- Born: Adelaide, South Australia, Australia
- Occupations: Media presenter and educator
- Children: 1
- Website: www.shelleyware.com.au

= Shelley Ware =

Australian media presenter

Shelley Ware is an Australian television presenter, primarily known for her role in sports media such as NITV's The Marngrook Footy Show.

== Early life ==
Ware is a Yankunytjatjara and Wirangu woman from Ceduna and Adelaide (Tarndanya) in South Australia. Her father, Bob Ware, was an Indigenous rights activist and the first known Aboriginal police officer in South Australia.

== Media career ==
Ware is primarily known for her role on The Marngrook Footy Show, (Note: "Marn grook" means "ball game" in the Woiwurrung language) an Australian Football League (AFL) panel show from the National Indigenous Television (NITV) channel. Marngrook was also originally a radio show before coming to television, and Ware was a presenter on the radio version as well. She left the show for some time to raise her family, before returning to the television version of Marngrook in 2010.
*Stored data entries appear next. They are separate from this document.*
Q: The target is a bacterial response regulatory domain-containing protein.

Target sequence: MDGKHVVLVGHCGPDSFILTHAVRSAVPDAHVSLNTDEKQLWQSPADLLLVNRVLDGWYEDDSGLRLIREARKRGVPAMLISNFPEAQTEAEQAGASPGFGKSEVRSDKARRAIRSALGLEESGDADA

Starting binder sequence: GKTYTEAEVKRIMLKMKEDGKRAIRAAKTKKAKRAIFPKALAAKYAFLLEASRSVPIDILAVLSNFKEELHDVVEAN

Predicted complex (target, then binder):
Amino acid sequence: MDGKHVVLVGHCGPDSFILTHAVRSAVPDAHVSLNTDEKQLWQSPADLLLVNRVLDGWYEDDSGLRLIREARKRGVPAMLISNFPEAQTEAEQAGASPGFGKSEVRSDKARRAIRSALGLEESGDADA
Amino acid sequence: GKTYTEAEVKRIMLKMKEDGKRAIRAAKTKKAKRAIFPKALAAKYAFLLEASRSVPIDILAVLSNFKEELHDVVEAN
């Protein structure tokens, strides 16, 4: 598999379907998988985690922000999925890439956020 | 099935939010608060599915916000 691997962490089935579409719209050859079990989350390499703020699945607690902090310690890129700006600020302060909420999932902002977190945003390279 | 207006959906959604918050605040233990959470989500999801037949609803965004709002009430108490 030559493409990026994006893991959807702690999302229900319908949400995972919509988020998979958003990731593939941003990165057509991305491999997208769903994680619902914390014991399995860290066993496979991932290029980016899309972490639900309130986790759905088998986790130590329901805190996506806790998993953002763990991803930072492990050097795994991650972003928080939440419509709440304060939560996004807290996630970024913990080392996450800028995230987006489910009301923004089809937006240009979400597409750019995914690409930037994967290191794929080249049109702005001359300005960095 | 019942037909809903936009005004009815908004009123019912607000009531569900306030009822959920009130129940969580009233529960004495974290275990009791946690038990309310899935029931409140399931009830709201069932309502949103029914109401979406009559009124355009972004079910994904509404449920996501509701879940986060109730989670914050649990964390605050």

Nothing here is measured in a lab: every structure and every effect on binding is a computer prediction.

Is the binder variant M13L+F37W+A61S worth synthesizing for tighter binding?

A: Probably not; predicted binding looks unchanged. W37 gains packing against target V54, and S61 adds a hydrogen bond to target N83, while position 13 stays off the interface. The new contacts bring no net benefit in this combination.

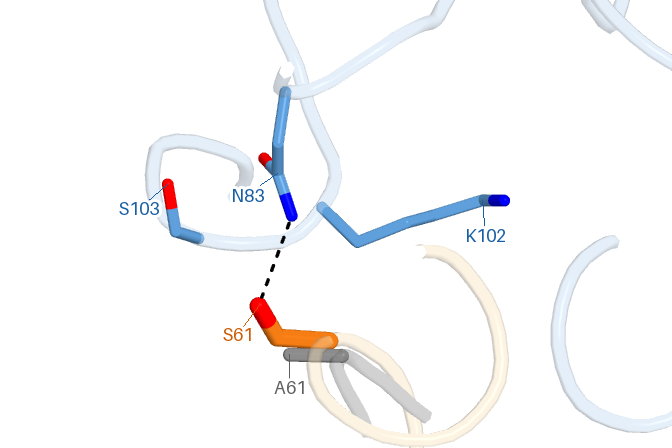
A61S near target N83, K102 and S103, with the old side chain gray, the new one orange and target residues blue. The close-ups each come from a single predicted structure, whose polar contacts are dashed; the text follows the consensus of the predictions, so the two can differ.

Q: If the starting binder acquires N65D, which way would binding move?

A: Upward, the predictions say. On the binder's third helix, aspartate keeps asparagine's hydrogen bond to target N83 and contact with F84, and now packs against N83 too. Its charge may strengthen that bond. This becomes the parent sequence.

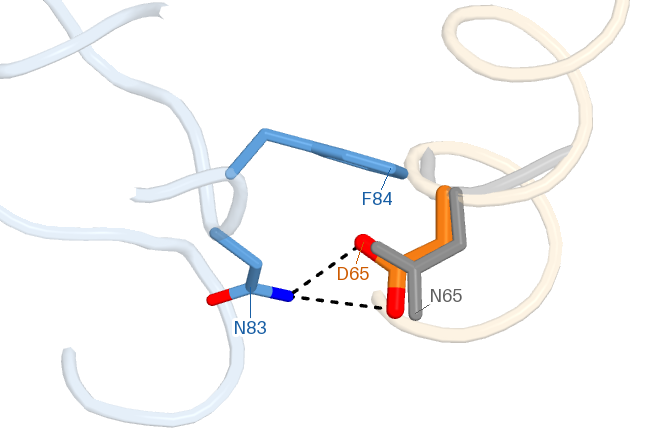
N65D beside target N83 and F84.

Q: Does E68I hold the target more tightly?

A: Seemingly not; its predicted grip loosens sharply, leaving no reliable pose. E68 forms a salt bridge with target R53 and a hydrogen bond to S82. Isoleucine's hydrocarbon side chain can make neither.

Ware was one of two female reporters on The Marngrook Footy Show, with the other being Leila Gurruwiwi. Ware and Gurruwiwi were field correspondents for the show. Ware's run on the show ended when it was cancelled in 2019, and later replaced with Yokayi Footy.

She also made regular appearances on the Channel 7 show, Live and Kicking, and Morning Broad on Broad Radio. She is a member of the Outersanctum podcast.

Ware hosted AFL.com's Ware2Now? and The Colour of Your Jumper.

Ware writes a fortnightly opinion column for the Koori Mail, (Note: "Koori" is a denonym for Indigenous peoples throughout parts of the states of and New South Wales.) mainly on the topic of AFL. For Koori Mail, she has also written about other subjects such as racism in Australia towards First Nations peoples, changing the date of Australia Day/Invasion Day, and news stories related to Indigenous people.

== Other ventures ==
Ware has worked as an educator for over twenty years, as well as contributing to the Australian curriculum through writing teachers' resources for many pieces of Indigenous media. She authored a textbook for primary school teachers titled Sunshine Classics Teaching Notes.

She also wrote a short story for the children's comedic fiction anthology book, Total Quack Up Again.

== Advocacy ==
Ware is a Lifetime Ambassador of the Indigenous Literacy Foundation (ILF), an Australian charity which supports and advocates for better literacy outcomes for Indigenous people. She is involved in the ILF's Creative Initiative, which offers week-long writing and illustration workshops for high school students, at the end of which they complete and publish their own book.

Ware is a member of the Carlton Football Club's Reconciliation Action Plan (RAP) committee. The Carlton RAP aims to encourage acceptance and support of Indigenous Australians' cultures, histories and communities, as well as forming an anti-racism policy within the club, combating racism in Australian rules football.

== Awards and honours ==
In 2019, Ware was the recipient of the Essendon Football Club's Fujitsu General Football Woman of the Year award, presented by the Essendon Women’s Network. She was honoured for her two decades of contributions to AFL and advocacy for women and Indigenous people in sport.

== Personal life ==
Ware is married to her husband, Steven, and has one son. They now live in Melbourne (Naarm), Victoria.